Rats trained to sniff out landmines in Cambodia
Unexploded devices said to have killed nearly 20,000 Cambodians and wounded 44,000 since 1979
Pit, only two and with just one eye, needed only 11 minutes before he detected a deadly mine buried in a Cambodian field, work that humans with metal detectors could have taken up to five days to investigate. But Pit is not human. He is part of a team of elite rats, imported from Africa, that Cambodia is training to sniff out landmines that still dot the countryside after decades of conflict.
"Under a clear sky, he would have been quicker," said Hul Sokheng, a veteran Cambodian deminer, who oversees training of 12 handlers on how to work with 15 large rats to clear Cambodia's farmland and rural villages of bombs. "These are life-saving rats," he said under rainy skies.
Their work could prove vital in a country where unexploded devices, including mines and unexploded shells, have killed nearly 20,000 Cambodians and wounded about 44,000 since 1979, according to the Cambodian government. Pit is able to smell highly explosive TNT inside landmines, watched over by two handlers who tie him up to a rope as the one-eyed rat searches through the grass.
http://www.cbc.ca/news/world/rats-trained-to-sniff-out-landmines-in-cambodia-1.3149277?cmp=rss
This particular story is "current events", sure enough - but I did a search for these rats and found several other, older stories.

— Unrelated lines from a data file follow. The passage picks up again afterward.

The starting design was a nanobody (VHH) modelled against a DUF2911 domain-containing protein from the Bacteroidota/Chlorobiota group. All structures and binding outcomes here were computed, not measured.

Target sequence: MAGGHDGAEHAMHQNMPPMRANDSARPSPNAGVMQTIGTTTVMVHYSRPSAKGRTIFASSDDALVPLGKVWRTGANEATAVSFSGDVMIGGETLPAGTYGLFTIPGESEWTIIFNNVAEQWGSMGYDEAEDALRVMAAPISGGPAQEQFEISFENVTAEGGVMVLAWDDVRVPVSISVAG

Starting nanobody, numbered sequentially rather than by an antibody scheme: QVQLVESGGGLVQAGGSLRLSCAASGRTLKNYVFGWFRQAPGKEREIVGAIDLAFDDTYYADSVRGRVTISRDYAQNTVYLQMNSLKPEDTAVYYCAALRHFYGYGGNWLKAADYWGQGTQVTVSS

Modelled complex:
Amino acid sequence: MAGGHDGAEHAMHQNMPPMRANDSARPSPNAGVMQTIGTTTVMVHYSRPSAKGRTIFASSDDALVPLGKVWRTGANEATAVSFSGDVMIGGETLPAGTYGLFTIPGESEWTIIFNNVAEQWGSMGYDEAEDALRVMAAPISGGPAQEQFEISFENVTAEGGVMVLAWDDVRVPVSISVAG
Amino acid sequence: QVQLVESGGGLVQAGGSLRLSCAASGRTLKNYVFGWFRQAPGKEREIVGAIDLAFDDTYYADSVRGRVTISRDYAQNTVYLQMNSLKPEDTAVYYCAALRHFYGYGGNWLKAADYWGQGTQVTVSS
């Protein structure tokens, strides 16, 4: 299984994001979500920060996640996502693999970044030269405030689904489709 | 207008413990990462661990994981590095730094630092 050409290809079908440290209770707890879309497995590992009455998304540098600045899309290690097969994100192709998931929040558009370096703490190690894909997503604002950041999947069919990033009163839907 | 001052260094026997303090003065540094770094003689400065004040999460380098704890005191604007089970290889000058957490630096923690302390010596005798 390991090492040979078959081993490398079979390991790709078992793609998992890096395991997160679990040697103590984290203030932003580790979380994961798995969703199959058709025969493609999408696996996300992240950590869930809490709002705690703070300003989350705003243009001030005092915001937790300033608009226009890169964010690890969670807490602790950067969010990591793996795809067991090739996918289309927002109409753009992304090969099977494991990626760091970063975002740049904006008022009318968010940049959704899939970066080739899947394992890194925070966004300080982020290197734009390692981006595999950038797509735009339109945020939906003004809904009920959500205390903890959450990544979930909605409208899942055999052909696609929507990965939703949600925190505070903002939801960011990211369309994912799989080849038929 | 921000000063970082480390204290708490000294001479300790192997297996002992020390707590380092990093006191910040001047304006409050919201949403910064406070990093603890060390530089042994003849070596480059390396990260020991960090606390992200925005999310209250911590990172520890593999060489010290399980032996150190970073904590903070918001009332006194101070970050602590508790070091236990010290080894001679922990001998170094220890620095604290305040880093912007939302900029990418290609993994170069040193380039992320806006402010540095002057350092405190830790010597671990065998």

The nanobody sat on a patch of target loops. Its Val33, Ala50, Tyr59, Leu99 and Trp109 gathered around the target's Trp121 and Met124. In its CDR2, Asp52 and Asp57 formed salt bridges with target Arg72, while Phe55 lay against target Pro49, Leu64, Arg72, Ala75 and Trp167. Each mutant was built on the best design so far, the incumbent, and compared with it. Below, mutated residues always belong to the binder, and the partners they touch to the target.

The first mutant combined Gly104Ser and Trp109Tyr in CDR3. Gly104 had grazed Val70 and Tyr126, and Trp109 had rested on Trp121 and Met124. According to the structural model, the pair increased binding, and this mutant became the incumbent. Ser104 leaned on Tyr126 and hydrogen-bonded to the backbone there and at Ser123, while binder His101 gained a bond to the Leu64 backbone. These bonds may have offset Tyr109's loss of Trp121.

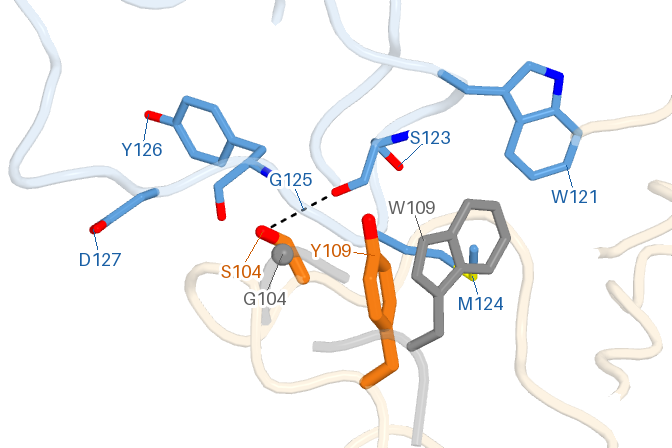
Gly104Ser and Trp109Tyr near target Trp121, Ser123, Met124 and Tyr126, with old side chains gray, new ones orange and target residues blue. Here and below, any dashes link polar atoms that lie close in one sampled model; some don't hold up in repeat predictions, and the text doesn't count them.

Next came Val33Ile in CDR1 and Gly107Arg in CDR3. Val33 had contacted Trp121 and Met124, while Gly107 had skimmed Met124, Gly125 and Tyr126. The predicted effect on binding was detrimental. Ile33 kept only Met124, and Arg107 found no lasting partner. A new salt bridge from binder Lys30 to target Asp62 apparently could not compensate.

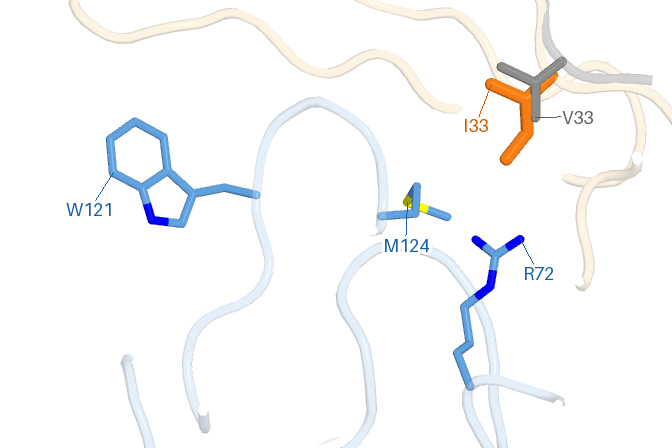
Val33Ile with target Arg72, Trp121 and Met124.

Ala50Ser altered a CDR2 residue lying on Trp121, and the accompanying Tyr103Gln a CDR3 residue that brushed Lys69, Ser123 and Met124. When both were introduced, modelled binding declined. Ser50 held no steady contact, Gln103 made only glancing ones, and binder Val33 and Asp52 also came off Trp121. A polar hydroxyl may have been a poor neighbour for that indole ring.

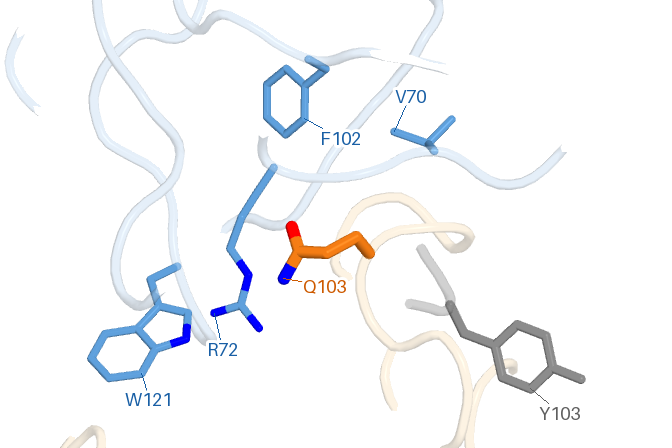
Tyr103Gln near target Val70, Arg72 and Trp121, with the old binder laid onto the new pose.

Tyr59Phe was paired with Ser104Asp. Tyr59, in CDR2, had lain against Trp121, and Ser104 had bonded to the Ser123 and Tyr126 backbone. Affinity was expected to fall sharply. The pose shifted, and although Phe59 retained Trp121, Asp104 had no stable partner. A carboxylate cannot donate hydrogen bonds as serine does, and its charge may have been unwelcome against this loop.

http://www.vice.com/read/this-ngo-trains-giant-rats-to-clear-mine-fields-182
This story is especially interesting, http://www.cnn.com/2010/WORLD/africa/09/07/herorats.detect.landmines/index.html. "Nailing down the regimen was tricky. At one point in APOPO's early days, the rats performed perfectly in trials, making Weetjens suspicious. It turned out the rats were outsmarting the humans."
Oh, not just explosives, but diseases too: http://www.occupyforanimals.net/rats---the-apopo-herorats-detect-landmines-and-tuberculosis.html
Lots more stories here: https://www.apopo.org/en/. So - can we expect to see TSA handlers walking around our airports, with rats on leashes soon?
(Score: 2) by c0lo on Tuesday July 14 2015, @01:30PM
We live in a time when the average human finds the irrational satisfaction of feeling safe due to the totally unrelated-to-security act of being groped after queueing for hours before boarding a plane... that's no longer training, that's reflex conditioning
While the meaning of hero is indeed diluted, the trained rat shows more self-determination than the humans; therefore, maybe "hero" is deserved in the context... perhaps even to the point of making a role model from a trained rat.
(enough. I should go to sleep before my acute misanthropy attack gets out of hand).